_How to complete this task:_ The answer is every line in the data below that contains the word "compared".

BEGIN Extracted material

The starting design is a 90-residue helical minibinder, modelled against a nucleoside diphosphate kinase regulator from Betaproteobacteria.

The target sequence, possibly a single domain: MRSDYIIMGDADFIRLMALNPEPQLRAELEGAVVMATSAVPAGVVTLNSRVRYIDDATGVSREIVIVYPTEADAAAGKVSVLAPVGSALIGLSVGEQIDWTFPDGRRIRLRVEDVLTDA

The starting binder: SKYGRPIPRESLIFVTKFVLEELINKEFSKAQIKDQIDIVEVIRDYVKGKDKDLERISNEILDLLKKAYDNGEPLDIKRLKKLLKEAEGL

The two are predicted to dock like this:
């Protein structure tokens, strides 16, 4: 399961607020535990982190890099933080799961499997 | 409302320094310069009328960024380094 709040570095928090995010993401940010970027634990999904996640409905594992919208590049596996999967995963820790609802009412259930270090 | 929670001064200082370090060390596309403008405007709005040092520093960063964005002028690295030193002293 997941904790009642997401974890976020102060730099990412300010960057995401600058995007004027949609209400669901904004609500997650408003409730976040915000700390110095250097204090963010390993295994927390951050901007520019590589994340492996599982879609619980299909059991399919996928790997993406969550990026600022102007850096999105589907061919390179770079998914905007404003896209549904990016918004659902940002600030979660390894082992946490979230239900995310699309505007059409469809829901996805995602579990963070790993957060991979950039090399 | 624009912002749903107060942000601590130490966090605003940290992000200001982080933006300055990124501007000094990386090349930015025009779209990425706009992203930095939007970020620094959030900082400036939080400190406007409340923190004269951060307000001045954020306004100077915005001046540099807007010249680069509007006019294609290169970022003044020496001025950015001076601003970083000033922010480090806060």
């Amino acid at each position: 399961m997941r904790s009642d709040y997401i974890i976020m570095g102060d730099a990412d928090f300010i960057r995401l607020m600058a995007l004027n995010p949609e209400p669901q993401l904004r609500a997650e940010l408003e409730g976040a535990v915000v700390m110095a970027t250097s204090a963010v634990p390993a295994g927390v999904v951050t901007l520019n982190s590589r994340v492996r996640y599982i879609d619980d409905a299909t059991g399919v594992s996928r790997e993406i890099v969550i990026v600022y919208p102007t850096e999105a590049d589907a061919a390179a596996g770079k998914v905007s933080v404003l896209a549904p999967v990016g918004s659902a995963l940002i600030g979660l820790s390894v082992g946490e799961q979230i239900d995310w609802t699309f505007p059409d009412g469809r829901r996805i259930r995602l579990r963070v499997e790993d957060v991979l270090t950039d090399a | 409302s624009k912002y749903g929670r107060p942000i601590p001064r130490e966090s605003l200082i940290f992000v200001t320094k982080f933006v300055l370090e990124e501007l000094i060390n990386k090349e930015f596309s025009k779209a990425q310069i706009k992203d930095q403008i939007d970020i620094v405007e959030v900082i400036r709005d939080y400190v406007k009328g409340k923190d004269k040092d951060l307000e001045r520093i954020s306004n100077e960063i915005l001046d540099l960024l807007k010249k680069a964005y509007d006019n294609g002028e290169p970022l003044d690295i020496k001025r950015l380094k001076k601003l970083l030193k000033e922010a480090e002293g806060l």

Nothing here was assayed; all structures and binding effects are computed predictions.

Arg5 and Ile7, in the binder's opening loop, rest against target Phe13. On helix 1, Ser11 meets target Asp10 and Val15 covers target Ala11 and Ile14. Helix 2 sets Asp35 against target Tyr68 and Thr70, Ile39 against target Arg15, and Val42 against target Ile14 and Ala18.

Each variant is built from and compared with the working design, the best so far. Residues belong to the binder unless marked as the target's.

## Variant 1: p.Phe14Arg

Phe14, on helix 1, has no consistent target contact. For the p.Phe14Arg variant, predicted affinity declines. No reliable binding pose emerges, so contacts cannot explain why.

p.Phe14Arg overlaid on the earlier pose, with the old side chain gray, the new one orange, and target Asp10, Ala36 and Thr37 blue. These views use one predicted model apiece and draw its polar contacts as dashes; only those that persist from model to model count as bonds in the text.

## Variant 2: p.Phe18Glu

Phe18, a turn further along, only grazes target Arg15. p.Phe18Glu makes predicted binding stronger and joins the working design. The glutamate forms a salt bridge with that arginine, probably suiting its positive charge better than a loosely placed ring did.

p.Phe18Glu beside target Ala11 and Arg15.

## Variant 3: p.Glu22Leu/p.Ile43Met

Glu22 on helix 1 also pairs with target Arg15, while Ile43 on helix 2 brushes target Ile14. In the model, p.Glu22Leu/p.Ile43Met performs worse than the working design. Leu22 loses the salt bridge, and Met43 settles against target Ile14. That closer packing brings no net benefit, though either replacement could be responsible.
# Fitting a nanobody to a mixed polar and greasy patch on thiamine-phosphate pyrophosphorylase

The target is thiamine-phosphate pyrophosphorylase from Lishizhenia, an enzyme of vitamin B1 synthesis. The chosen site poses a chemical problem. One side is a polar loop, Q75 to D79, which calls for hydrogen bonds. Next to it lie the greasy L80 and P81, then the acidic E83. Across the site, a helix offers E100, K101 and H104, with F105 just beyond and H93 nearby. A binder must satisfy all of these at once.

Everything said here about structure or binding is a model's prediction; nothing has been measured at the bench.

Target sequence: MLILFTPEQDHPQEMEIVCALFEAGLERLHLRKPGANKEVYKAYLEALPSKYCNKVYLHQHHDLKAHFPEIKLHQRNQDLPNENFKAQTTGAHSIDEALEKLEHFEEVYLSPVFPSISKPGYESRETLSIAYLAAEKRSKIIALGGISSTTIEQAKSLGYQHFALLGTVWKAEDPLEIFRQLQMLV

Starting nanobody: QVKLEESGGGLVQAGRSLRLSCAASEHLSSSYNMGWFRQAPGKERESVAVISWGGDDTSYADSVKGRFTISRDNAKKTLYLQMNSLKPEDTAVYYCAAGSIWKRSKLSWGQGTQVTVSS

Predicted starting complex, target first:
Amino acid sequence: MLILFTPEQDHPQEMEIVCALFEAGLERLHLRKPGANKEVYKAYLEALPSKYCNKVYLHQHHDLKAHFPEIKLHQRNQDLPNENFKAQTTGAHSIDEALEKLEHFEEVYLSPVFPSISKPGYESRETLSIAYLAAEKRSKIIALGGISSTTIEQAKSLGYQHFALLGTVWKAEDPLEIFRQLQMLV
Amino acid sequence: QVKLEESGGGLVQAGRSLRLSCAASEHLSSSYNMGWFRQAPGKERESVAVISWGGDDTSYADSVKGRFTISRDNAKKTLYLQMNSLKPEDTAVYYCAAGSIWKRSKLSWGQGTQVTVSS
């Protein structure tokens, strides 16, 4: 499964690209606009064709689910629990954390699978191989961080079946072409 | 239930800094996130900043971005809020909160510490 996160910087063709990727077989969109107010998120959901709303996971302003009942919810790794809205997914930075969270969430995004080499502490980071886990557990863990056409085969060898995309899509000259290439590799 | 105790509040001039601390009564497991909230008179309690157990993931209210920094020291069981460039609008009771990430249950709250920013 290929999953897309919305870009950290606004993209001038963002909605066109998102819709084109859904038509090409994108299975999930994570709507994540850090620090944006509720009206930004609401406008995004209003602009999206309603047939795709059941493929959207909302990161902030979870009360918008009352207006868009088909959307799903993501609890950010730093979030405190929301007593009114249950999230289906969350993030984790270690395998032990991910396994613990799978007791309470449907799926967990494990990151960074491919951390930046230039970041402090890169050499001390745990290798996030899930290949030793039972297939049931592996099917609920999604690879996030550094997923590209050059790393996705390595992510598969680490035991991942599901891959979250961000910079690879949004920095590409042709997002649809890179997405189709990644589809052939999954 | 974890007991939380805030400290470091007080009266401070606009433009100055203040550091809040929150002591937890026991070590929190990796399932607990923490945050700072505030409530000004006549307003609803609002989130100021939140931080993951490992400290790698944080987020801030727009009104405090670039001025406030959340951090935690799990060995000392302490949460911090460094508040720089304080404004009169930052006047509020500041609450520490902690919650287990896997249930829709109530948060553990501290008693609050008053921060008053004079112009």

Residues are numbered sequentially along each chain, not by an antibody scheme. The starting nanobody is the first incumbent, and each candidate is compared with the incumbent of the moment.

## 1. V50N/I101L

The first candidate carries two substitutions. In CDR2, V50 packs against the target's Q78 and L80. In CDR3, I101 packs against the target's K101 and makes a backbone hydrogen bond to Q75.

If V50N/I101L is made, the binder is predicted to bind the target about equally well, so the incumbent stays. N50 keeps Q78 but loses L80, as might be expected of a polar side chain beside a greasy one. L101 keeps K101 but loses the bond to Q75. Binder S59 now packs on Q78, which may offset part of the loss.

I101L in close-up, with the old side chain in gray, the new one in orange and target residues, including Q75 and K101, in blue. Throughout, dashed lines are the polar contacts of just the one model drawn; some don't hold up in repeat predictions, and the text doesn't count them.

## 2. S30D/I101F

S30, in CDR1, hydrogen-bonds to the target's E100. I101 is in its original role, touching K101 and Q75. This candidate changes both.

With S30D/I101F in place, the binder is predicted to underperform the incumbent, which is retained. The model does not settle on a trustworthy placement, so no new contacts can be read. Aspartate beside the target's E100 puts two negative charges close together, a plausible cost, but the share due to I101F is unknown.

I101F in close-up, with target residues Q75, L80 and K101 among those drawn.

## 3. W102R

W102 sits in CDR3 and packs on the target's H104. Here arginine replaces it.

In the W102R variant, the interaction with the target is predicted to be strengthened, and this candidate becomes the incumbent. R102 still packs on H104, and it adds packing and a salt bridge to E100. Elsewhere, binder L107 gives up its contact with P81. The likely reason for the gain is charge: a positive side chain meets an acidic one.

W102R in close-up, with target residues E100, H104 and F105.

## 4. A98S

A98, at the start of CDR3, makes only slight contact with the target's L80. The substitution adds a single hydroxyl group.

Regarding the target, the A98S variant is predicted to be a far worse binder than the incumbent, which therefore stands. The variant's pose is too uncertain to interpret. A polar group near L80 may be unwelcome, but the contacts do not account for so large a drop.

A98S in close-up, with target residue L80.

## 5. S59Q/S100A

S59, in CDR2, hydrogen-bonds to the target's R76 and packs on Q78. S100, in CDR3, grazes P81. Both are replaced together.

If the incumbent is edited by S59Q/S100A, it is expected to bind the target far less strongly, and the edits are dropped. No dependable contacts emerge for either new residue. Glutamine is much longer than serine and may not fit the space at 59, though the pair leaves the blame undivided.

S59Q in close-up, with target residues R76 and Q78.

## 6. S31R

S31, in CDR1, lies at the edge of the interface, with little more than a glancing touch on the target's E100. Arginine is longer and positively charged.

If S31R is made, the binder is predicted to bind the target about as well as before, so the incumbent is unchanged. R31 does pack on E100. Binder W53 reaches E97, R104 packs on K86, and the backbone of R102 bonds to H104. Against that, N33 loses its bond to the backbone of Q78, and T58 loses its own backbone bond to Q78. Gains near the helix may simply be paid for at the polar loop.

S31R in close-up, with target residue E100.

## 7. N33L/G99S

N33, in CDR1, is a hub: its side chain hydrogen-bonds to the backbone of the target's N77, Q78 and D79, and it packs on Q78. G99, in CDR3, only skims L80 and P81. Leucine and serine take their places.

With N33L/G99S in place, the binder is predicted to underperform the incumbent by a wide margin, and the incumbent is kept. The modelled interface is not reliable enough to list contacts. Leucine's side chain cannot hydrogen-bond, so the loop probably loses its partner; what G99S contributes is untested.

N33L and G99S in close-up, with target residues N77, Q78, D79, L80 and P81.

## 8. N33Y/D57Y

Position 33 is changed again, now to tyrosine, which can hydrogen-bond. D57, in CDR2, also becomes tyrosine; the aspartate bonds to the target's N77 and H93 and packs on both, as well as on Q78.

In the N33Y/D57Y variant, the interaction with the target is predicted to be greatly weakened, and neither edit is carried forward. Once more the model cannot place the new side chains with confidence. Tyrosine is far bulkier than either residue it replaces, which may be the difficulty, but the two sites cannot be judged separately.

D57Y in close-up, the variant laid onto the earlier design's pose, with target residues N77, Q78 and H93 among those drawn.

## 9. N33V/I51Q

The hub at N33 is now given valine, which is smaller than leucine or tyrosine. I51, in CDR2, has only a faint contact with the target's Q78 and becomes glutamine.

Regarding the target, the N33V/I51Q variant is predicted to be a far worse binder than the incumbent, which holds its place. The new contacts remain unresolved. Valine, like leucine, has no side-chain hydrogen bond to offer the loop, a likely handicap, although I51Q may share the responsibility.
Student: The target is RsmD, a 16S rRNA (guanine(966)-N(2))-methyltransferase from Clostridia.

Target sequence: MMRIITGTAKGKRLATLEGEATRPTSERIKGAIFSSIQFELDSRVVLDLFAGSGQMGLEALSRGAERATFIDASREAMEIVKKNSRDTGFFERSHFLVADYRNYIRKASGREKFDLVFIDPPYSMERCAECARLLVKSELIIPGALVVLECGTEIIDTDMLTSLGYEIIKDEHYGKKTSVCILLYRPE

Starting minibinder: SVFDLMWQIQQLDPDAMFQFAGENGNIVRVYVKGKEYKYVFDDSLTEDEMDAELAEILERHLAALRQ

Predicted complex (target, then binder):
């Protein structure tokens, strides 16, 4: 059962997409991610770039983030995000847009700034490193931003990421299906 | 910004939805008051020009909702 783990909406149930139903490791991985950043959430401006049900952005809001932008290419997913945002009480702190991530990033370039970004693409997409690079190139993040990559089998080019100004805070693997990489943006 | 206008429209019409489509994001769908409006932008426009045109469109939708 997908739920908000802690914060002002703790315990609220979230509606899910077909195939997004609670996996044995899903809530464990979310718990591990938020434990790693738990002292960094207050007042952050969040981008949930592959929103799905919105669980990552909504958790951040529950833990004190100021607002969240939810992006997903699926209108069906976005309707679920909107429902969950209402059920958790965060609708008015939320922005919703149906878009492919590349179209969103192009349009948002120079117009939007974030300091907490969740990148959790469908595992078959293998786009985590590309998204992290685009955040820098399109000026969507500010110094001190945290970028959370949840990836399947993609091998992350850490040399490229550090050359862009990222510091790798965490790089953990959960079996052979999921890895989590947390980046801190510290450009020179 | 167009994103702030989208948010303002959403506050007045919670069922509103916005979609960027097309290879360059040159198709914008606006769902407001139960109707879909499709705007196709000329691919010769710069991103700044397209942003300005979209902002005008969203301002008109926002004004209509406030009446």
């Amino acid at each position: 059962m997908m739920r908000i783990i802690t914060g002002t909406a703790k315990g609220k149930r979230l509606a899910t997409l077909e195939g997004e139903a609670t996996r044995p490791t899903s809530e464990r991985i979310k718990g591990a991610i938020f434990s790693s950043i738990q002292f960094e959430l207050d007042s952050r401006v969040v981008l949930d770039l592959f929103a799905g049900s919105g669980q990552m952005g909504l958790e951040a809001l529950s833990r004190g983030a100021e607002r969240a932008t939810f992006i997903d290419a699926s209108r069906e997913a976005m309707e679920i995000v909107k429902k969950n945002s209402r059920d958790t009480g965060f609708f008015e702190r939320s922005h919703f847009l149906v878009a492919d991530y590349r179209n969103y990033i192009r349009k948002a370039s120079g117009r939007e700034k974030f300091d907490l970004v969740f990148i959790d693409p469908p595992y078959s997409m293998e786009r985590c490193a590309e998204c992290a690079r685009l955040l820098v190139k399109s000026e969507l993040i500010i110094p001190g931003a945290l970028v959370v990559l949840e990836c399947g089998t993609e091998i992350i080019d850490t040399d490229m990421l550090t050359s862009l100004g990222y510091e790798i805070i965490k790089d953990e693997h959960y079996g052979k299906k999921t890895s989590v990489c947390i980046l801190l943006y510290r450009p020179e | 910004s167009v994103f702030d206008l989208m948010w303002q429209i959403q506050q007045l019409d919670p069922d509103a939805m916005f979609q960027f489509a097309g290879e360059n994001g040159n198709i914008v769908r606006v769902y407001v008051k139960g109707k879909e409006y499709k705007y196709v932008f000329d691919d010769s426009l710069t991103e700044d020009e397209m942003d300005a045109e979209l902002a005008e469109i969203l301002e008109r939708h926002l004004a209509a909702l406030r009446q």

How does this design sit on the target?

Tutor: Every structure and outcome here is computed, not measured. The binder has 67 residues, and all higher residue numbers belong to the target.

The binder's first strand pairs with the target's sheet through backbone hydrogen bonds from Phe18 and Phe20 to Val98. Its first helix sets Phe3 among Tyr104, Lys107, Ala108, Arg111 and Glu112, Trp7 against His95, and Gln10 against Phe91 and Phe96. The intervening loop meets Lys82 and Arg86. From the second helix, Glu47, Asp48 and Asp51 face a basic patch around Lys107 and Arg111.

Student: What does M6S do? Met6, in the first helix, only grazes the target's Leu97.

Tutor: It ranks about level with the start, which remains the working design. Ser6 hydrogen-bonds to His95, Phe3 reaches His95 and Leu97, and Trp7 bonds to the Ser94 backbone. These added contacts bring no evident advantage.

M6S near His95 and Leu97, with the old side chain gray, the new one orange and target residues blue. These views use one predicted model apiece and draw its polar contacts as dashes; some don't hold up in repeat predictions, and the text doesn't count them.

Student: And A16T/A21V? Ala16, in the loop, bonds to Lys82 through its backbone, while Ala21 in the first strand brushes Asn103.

END Extracted material

_Written solution:_
Each variant is built from and compared with the working design, the best so far. Residues belong to the binder unless marked as the target's.
Residues are numbered sequentially along each chain, not by an antibody scheme. The starting nanobody is the first incumbent, and each candidate is compared with the incumbent of the moment.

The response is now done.